* [WORK ORDER] Go line by line through the data below and work out how many lines contain "which"; the answer is that number alone.

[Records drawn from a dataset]
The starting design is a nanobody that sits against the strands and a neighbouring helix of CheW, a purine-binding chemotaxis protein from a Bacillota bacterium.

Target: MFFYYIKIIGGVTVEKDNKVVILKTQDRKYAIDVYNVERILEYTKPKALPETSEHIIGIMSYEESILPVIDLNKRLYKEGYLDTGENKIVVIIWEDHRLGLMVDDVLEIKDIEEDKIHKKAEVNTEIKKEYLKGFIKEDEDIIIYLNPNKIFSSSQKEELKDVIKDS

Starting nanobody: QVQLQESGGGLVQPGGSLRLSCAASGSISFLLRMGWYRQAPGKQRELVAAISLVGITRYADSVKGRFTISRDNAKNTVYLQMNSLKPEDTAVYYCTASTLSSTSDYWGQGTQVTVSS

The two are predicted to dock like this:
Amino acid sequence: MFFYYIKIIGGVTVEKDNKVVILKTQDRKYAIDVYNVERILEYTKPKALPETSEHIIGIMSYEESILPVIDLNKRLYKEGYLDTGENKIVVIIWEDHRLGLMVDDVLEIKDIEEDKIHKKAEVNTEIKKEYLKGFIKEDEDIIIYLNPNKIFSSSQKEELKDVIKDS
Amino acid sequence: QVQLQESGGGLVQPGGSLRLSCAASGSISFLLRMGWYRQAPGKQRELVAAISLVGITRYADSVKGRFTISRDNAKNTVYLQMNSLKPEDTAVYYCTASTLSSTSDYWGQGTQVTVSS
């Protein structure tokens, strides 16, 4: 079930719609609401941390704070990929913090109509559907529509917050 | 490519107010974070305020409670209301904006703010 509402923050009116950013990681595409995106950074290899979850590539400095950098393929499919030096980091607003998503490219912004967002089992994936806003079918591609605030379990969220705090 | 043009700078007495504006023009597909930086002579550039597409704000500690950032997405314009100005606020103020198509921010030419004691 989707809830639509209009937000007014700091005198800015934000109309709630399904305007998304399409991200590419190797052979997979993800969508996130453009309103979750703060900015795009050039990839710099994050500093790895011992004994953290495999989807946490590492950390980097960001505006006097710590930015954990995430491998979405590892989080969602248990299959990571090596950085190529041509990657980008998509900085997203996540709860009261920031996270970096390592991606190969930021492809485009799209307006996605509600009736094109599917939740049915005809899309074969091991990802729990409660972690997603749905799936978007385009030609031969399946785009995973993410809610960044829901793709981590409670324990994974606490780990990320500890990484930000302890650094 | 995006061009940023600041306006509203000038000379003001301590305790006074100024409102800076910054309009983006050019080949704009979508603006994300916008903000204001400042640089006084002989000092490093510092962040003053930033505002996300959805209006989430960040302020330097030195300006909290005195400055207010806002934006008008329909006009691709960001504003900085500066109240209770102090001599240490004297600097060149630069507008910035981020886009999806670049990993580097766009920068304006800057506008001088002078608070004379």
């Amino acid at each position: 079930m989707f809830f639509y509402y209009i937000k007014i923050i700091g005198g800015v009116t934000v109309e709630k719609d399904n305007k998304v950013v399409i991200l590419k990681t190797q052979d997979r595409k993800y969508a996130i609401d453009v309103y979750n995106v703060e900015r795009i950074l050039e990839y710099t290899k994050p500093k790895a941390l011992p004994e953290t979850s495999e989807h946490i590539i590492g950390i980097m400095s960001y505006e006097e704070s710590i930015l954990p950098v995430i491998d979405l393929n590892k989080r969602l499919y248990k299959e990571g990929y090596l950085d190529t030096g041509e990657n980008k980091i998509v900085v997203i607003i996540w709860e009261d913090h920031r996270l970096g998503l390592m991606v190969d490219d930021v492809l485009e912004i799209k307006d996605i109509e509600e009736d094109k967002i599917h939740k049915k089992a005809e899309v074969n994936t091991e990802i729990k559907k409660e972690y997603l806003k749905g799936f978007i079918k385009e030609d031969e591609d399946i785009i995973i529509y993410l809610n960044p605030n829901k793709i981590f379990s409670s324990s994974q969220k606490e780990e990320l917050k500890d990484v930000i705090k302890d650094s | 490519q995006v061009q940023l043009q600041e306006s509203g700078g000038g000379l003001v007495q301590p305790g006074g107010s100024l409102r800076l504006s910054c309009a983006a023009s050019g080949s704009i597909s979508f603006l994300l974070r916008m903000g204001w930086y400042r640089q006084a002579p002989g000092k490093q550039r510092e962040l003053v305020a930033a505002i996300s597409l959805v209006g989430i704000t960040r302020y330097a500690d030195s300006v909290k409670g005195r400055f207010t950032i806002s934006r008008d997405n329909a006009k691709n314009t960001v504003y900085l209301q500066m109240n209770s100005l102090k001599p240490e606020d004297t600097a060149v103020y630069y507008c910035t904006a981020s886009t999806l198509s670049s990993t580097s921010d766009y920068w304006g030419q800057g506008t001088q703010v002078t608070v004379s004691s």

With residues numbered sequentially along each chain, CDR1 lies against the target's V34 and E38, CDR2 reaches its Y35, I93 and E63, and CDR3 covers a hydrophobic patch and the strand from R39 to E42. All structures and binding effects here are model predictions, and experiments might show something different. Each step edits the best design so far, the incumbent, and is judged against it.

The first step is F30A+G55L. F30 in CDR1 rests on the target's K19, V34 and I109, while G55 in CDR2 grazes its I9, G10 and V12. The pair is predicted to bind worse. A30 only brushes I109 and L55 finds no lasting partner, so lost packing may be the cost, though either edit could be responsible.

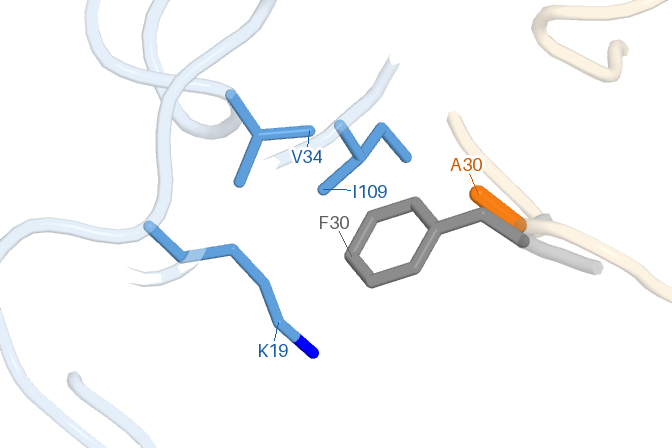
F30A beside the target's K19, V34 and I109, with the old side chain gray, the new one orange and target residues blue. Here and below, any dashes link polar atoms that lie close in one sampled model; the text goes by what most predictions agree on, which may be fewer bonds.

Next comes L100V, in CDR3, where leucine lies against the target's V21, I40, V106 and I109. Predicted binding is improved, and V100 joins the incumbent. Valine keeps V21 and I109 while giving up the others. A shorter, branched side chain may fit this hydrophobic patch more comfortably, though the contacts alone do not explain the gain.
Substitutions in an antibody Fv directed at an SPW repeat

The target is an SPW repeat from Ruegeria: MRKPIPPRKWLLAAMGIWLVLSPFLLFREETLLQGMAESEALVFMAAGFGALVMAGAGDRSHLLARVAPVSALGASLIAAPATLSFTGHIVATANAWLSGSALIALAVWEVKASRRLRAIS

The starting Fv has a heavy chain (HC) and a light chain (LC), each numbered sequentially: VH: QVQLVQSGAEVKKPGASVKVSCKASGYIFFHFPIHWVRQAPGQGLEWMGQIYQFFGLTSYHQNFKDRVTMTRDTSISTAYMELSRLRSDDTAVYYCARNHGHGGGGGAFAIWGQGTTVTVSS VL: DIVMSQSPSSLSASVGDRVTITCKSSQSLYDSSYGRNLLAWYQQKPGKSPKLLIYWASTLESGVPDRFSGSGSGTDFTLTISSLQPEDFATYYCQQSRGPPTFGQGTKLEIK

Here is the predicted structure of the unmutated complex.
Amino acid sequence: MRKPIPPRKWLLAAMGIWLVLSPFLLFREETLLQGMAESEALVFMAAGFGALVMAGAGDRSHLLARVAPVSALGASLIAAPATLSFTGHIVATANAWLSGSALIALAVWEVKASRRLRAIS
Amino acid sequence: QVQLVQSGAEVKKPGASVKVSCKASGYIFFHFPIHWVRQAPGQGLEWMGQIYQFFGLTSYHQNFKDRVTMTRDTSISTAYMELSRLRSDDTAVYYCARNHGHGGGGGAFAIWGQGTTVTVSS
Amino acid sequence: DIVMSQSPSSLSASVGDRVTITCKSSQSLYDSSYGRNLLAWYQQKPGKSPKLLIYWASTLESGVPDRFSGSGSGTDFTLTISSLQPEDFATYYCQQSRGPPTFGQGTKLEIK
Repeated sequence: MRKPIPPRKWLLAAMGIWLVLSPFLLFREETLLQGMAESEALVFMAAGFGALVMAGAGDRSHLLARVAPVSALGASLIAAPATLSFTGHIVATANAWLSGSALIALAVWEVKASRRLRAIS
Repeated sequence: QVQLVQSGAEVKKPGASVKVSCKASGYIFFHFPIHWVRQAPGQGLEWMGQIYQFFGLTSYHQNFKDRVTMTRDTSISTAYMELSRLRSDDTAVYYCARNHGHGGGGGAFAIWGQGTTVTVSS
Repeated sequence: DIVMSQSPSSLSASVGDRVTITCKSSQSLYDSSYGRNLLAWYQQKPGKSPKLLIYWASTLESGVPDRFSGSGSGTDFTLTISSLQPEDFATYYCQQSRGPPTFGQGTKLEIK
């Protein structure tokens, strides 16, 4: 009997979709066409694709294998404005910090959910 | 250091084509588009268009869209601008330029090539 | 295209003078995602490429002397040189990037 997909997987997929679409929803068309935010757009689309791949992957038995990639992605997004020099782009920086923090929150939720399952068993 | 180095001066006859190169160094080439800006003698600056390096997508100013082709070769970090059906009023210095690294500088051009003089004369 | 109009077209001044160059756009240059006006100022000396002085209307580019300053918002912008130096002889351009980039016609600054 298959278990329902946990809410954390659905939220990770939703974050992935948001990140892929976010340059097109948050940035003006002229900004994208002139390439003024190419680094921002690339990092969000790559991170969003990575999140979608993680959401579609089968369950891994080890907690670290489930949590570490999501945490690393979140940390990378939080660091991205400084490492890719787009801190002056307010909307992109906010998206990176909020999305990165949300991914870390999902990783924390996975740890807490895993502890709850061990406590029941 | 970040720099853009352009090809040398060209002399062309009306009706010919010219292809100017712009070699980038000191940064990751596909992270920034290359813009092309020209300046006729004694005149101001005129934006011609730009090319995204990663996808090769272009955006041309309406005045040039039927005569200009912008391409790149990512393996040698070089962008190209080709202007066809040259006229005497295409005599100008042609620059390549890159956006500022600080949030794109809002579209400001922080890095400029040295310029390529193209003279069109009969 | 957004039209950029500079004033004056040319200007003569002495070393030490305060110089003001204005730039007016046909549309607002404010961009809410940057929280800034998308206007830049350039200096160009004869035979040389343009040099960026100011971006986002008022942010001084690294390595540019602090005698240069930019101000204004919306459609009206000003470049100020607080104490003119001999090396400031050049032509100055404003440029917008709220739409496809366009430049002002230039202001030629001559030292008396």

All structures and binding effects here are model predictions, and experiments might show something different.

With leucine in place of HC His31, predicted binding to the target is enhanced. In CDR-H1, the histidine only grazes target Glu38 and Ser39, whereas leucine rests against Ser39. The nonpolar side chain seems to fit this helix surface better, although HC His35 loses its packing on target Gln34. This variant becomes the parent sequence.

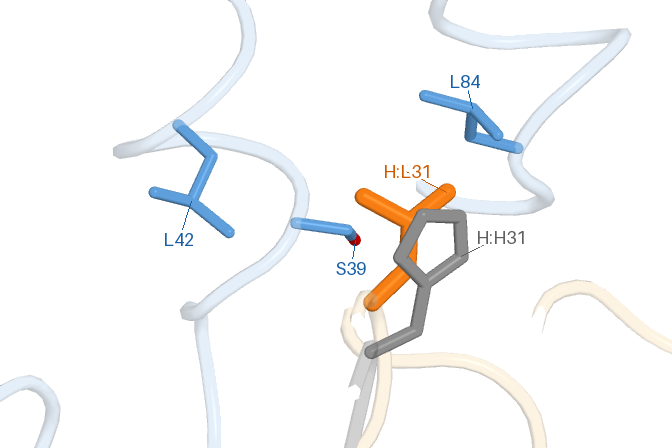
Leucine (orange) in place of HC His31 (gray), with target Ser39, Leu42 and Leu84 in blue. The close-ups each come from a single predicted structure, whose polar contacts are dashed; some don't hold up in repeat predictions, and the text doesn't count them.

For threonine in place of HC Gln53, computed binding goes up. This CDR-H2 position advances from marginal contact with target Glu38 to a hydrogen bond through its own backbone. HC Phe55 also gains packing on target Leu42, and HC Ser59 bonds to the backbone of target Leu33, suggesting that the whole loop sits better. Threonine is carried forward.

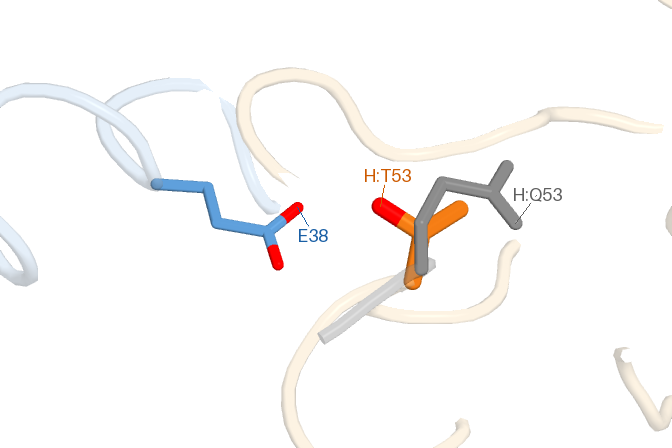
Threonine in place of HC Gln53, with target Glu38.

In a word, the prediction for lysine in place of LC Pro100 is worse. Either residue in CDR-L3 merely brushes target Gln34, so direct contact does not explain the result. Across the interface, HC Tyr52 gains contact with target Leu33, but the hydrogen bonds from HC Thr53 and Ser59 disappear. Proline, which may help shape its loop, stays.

* [ANSWER TO THIS TASK] 2